This was a retrospective study of patients who did or did not receive post-operative radiotherapy for squamous cell carcinoma of the larynx.
The rates of local and regional recurrences, distant metastases and second primaries were evaluated in 236 patients who received radiotherapy following surgery. These rates were evaluated and compared with those from 294 patients treated with surgery alone.
Multivariate analysis of irradiated patients revealed that local and regional recurrences were determined independently by tumour (T) and pathologic node (pN) stages (p < 0.05). The distant metastasis rate significantly depended on N stage (p < 0.05). Multiple primary tumours were not significantly affected by any of the factors studied (p > 0.05).
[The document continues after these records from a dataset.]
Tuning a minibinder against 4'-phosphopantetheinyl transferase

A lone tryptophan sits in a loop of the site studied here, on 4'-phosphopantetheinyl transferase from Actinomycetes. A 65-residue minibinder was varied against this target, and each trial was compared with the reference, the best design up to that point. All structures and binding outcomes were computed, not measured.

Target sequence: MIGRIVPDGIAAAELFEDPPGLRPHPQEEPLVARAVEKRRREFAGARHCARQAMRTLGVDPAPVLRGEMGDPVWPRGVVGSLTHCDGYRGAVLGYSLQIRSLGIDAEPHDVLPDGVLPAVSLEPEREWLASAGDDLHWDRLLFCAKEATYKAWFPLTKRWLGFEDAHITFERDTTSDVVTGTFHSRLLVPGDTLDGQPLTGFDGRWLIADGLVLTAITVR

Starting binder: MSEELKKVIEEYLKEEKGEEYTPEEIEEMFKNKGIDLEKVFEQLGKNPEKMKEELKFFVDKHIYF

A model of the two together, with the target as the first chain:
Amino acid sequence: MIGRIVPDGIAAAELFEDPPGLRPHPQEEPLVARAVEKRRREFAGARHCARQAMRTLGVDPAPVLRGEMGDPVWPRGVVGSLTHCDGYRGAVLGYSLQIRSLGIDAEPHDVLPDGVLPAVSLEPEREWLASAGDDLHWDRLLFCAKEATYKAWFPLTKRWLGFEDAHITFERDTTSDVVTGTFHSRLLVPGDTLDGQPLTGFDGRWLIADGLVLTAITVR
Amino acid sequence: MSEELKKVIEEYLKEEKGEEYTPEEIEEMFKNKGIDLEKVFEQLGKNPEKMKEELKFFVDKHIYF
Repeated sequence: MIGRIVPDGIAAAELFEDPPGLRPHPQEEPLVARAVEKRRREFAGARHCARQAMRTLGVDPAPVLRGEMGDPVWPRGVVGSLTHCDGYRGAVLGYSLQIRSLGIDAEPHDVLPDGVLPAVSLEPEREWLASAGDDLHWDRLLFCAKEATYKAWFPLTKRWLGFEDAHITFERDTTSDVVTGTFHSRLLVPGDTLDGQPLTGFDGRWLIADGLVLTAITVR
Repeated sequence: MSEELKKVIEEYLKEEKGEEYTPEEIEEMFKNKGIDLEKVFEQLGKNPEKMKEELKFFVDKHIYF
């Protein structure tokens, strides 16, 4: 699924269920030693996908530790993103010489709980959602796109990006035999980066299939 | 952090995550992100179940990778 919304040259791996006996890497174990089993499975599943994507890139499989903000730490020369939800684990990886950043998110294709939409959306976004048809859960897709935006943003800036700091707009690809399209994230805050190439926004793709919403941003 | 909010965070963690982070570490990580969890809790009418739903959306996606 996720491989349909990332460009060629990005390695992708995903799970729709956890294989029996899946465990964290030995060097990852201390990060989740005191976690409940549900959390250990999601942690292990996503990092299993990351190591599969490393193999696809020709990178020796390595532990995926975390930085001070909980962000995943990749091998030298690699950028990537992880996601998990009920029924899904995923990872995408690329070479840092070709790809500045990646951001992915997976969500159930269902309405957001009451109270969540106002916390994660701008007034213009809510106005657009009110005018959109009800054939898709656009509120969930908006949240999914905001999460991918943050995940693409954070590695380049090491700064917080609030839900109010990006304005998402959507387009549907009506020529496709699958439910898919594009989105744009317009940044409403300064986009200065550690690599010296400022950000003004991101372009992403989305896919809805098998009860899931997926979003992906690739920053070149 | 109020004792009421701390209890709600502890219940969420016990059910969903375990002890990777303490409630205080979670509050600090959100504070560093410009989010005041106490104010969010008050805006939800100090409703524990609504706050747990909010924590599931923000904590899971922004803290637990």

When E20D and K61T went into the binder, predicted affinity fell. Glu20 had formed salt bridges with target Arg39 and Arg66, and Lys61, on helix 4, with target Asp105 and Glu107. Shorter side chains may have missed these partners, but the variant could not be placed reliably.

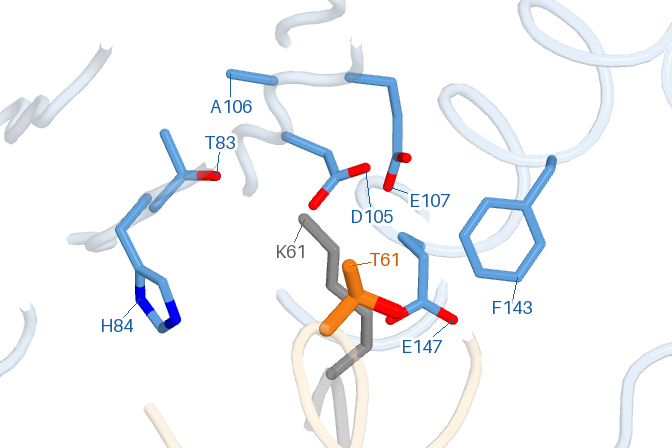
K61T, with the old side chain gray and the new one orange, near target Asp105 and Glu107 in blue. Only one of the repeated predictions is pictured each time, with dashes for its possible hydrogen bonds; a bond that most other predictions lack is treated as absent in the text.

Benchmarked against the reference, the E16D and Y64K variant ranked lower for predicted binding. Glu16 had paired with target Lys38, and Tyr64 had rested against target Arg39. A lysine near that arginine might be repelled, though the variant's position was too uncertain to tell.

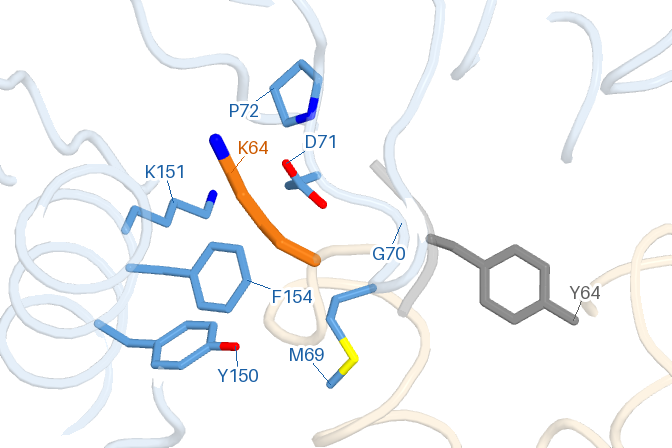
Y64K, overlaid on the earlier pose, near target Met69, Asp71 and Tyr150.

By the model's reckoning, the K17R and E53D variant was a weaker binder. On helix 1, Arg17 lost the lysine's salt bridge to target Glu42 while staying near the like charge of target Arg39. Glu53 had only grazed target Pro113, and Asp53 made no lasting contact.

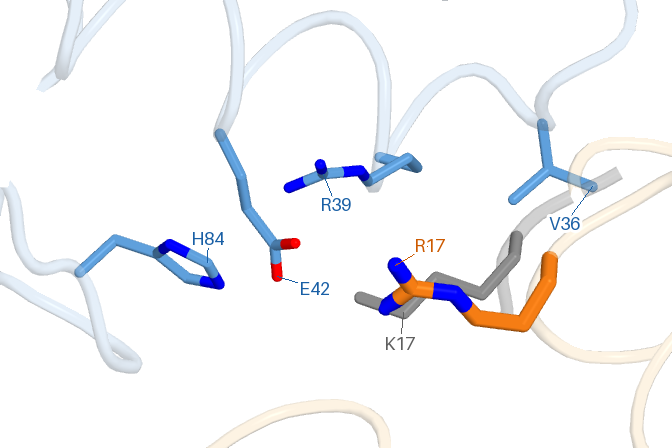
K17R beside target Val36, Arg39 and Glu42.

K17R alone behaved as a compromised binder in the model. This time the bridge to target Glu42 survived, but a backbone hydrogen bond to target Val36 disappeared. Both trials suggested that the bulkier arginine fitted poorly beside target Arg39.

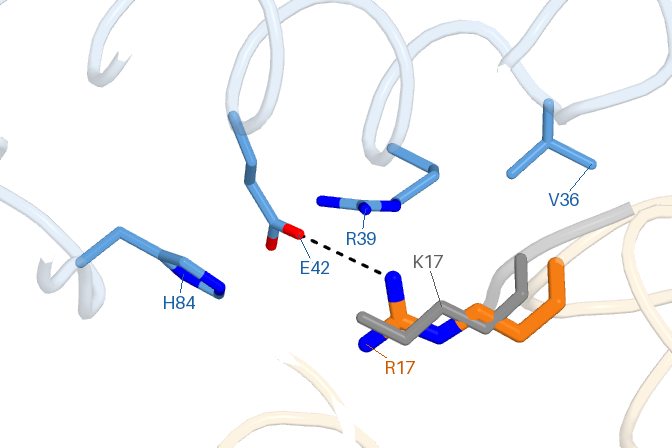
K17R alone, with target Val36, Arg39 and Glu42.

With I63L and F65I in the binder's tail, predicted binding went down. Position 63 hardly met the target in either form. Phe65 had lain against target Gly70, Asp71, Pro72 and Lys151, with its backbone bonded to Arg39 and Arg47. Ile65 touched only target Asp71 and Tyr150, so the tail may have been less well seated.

Analysis of both irradiated and non-irradiated patients revealed that local and regional recurrence was determined independently by pathologic T (pT) stage, tumour localization, radiation status and pN stages (p < 0.05). The distant metastasis rate significantly depended on N stage and tumour localization (p < 0.05) and the rate of formation of multiple primary tumours was significantly affected by the patient's age and radiation status (p < 0.05).
In conclusion irradiation of laryngeal cancer patients independently increases the risk of local and regional recurrence, and also increases the risk of multiple primary tumours while not significantly influencing the risk of distant metastasis. The risk of distant metastasis is affected by determinants of advanced lesions and tumour localization.